## Entries provided

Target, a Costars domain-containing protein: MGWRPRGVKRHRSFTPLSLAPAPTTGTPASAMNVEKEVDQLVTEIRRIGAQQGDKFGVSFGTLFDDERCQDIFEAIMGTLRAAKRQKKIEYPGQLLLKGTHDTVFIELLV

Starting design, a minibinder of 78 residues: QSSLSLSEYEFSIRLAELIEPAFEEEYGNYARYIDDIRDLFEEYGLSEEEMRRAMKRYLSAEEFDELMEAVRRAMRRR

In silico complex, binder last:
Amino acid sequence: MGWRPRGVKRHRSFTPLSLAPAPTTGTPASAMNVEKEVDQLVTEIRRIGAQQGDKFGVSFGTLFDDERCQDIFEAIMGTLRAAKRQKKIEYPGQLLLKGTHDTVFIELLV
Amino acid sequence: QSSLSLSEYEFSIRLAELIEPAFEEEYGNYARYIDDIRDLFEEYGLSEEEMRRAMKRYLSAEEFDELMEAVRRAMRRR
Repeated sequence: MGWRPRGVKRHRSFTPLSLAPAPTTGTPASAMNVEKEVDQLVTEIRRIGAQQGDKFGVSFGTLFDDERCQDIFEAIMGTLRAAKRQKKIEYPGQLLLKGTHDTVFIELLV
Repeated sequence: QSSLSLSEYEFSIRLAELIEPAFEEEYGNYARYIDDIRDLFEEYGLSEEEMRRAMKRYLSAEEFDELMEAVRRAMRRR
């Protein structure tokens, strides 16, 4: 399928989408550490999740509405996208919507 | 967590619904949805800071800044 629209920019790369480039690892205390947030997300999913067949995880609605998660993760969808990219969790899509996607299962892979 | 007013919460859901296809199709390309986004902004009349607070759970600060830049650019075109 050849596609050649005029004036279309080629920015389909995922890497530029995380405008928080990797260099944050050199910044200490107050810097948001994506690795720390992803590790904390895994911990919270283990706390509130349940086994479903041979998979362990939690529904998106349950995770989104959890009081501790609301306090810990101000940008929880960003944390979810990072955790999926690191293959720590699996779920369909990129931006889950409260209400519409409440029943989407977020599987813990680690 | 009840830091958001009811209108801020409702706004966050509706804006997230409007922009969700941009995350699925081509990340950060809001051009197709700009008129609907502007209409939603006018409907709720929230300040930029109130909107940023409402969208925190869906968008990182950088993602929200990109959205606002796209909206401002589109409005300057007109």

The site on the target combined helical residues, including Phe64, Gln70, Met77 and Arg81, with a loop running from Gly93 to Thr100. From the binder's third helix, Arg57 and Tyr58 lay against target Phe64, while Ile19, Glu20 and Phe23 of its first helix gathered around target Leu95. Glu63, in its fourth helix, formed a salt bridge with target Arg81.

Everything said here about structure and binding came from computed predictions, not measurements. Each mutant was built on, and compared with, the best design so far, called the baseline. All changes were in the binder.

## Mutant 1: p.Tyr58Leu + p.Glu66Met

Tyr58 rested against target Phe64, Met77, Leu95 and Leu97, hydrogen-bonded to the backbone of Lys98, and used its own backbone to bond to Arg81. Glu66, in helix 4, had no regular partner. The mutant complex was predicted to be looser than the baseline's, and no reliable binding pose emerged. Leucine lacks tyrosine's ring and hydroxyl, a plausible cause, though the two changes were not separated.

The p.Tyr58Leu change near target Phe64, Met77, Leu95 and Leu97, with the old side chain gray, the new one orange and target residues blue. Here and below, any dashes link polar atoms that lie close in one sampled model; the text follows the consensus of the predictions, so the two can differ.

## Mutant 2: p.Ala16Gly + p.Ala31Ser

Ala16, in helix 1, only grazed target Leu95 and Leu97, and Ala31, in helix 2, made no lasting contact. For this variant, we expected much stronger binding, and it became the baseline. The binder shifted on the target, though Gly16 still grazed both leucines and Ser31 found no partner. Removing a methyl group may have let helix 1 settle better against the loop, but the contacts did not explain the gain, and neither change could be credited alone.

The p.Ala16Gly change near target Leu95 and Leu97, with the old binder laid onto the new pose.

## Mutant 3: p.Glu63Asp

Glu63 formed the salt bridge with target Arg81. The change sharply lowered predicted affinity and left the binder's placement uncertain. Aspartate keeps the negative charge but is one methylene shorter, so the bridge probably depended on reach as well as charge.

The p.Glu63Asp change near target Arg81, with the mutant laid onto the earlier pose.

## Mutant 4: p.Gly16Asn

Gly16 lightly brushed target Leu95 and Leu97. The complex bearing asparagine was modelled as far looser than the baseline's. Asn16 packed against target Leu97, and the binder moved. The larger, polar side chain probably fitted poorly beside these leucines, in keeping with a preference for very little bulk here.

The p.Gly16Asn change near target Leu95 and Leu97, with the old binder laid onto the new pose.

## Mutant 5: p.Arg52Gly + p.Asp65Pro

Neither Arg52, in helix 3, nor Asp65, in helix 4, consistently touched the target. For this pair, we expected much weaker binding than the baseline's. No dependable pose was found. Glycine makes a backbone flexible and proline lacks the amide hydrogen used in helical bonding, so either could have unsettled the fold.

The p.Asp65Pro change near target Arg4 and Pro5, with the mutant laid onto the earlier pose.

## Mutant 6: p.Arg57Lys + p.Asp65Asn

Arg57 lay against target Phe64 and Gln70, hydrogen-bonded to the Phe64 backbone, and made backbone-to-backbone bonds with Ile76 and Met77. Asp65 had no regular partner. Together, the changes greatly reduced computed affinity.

## Task statement
From the records above, copy out the line with "## Mutant 4: p.Gly16Asn", the line with "## Mutant 6: p.Arg57Lys + p.Asp65Asn", and every line between them, word for word.

## Response to this exercise
## Mutant 4: p.Gly16Asn

Gly16 lightly brushed target Leu95 and Leu97. The complex bearing asparagine was modelled as far looser than the baseline's. Asn16 packed against target Leu97, and the binder moved. The larger, polar side chain probably fitted poorly beside these leucines, in keeping with a preference for very little bulk here.

The p.Gly16Asn change near target Leu95 and Leu97, with the old binder laid onto the new pose.

## Mutant 5: p.Arg52Gly + p.Asp65Pro

Neither Arg52, in helix 3, nor Asp65, in helix 4, consistently touched the target. For this pair, we expected much weaker binding than the baseline's. No dependable pose was found. Glycine makes a backbone flexible and proline lacks the amide hydrogen used in helical bonding, so either could have unsettled the fold.

The p.Asp65Pro change near target Arg4 and Pro5, with the mutant laid onto the earlier pose.

## Mutant 6: p.Arg57Lys + p.Asp65Asn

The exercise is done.